Without changing anything, copy out each entry.

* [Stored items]
╔══
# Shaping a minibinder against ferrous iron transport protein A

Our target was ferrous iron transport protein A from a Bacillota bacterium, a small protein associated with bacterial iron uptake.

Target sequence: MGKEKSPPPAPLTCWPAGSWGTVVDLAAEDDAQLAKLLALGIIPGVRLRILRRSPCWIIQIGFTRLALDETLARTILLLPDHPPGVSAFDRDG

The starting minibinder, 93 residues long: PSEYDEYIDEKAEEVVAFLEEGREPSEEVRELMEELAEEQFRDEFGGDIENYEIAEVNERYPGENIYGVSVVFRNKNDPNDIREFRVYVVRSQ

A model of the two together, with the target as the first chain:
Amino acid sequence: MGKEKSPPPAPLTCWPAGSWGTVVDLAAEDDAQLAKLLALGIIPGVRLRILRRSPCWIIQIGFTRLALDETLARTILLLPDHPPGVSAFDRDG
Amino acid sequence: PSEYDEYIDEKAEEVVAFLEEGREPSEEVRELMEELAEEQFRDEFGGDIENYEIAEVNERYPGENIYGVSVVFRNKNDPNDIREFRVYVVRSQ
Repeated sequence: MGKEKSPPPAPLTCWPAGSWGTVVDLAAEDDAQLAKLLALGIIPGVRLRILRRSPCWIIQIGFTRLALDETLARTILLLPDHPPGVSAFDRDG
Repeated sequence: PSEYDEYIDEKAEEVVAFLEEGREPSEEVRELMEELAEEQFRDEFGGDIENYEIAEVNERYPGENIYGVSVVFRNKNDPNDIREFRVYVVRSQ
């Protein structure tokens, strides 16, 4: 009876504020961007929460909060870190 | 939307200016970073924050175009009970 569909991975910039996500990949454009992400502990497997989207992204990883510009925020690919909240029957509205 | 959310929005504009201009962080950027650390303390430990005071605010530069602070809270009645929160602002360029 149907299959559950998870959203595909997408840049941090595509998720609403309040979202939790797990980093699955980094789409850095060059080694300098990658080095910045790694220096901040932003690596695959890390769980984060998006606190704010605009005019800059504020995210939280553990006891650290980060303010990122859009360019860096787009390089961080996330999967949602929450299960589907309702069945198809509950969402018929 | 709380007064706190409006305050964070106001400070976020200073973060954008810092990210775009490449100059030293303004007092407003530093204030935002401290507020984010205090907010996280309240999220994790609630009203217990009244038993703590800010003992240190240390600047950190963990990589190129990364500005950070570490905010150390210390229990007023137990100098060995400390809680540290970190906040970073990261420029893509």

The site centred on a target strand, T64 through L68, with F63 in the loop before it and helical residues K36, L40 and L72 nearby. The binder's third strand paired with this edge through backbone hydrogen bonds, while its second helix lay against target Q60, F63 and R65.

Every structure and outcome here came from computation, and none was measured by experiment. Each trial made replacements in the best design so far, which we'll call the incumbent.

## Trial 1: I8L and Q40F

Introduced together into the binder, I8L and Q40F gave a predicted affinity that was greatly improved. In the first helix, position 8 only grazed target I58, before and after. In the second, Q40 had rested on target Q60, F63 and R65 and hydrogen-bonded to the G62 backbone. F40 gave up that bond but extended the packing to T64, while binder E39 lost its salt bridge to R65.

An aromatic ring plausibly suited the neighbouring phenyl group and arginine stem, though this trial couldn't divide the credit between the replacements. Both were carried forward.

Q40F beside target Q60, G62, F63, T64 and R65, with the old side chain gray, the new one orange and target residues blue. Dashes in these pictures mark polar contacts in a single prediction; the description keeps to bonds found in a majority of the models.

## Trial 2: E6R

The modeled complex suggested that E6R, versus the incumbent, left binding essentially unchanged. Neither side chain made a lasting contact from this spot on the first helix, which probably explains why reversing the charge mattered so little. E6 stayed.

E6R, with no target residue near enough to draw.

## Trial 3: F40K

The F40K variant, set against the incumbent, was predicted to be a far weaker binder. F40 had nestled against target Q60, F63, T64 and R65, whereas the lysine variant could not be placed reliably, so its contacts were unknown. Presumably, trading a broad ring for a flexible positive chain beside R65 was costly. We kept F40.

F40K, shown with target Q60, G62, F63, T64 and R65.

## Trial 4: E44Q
╚══
* [Output of the exercise]
# Shaping a minibinder against ferrous iron transport protein A

Our target was ferrous iron transport protein A from a Bacillota bacterium, a small protein associated with bacterial iron uptake.

Target sequence: MGKEKSPPPAPLTCWPAGSWGTVVDLAAEDDAQLAKLLALGIIPGVRLRILRRSPCWIIQIGFTRLALDETLARTILLLPDHPPGVSAFDRDG

The starting minibinder, 93 residues long: PSEYDEYIDEKAEEVVAFLEEGREPSEEVRELMEELAEEQFRDEFGGDIENYEIAEVNERYPGENIYGVSVVFRNKNDPNDIREFRVYVVRSQ

A model of the two together, with the target as the first chain:
Amino acid sequence: MGKEKSPPPAPLTCWPAGSWGTVVDLAAEDDAQLAKLLALGIIPGVRLRILRRSPCWIIQIGFTRLALDETLARTILLLPDHPPGVSAFDRDG
Amino acid sequence: PSEYDEYIDEKAEEVVAFLEEGREPSEEVRELMEELAEEQFRDEFGGDIENYEIAEVNERYPGENIYGVSVVFRNKNDPNDIREFRVYVVRSQ
Repeated sequence: MGKEKSPPPAPLTCWPAGSWGTVVDLAAEDDAQLAKLLALGIIPGVRLRILRRSPCWIIQIGFTRLALDETLARTILLLPDHPPGVSAFDRDG
Repeated sequence: PSEYDEYIDEKAEEVVAFLEEGREPSEEVRELMEELAEEQFRDEFGGDIENYEIAEVNERYPGENIYGVSVVFRNKNDPNDIREFRVYVVRSQ
């Protein structure tokens, strides 16, 4: 009876504020961007929460909060870190 | 939307200016970073924050175009009970 569909991975910039996500990949454009992400502990497997989207992204990883510009925020690919909240029957509205 | 959310929005504009201009962080950027650390303390430990005071605010530069602070809270009645929160602002360029 149907299959559950998870959203595909997408840049941090595509998720609403309040979202939790797990980093699955980094789409850095060059080694300098990658080095910045790694220096901040932003690596695959890390769980984060998006606190704010605009005019800059504020995210939280553990006891650290980060303010990122859009360019860096787009390089961080996330999967949602929450299960589907309702069945198809509950969402018929 | 709380007064706190409006305050964070106001400070976020200073973060954008810092990210775009490449100059030293303004007092407003530093204030935002401290507020984010205090907010996280309240999220994790609630009203217990009244038993703590800010003992240190240390600047950190963990990589190129990364500005950070570490905010150390210390229990007023137990100098060995400390809680540290970190906040970073990261420029893509």

The site centred on a target strand, T64 through L68, with F63 in the loop before it and helical residues K36, L40 and L72 nearby. The binder's third strand paired with this edge through backbone hydrogen bonds, while its second helix lay against target Q60, F63 and R65.

Every structure and outcome here came from computation, and none was measured by experiment. Each trial made replacements in the best design so far, which we'll call the incumbent.

## Trial 1: I8L and Q40F

Introduced together into the binder, I8L and Q40F gave a predicted affinity that was greatly improved. In the first helix, position 8 only grazed target I58, before and after. In the second, Q40 had rested on target Q60, F63 and R65 and hydrogen-bonded to the G62 backbone. F40 gave up that bond but extended the packing to T64, while binder E39 lost its salt bridge to R65.

An aromatic ring plausibly suited the neighbouring phenyl group and arginine stem, though this trial couldn't divide the credit between the replacements. Both were carried forward.

Q40F beside target Q60, G62, F63, T64 and R65, with the old side chain gray, the new one orange and target residues blue. Dashes in these pictures mark polar contacts in a single prediction; the description keeps to bonds found in a majority of the models.

## Trial 2: E6R

The modeled complex suggested that E6R, versus the incumbent, left binding essentially unchanged. Neither side chain made a lasting contact from this spot on the first helix, which probably explains why reversing the charge mattered so little. E6 stayed.

E6R, with no target residue near enough to draw.

## Trial 3: F40K

The F40K variant, set against the incumbent, was predicted to be a far weaker binder. F40 had nestled against target Q60, F63, T64 and R65, whereas the lysine variant could not be placed reliably, so its contacts were unknown. Presumably, trading a broad ring for a flexible positive chain beside R65 was costly. We kept F40.

F40K, shown with target Q60, G62, F63, T64 and R65.

## Trial 4: E44Q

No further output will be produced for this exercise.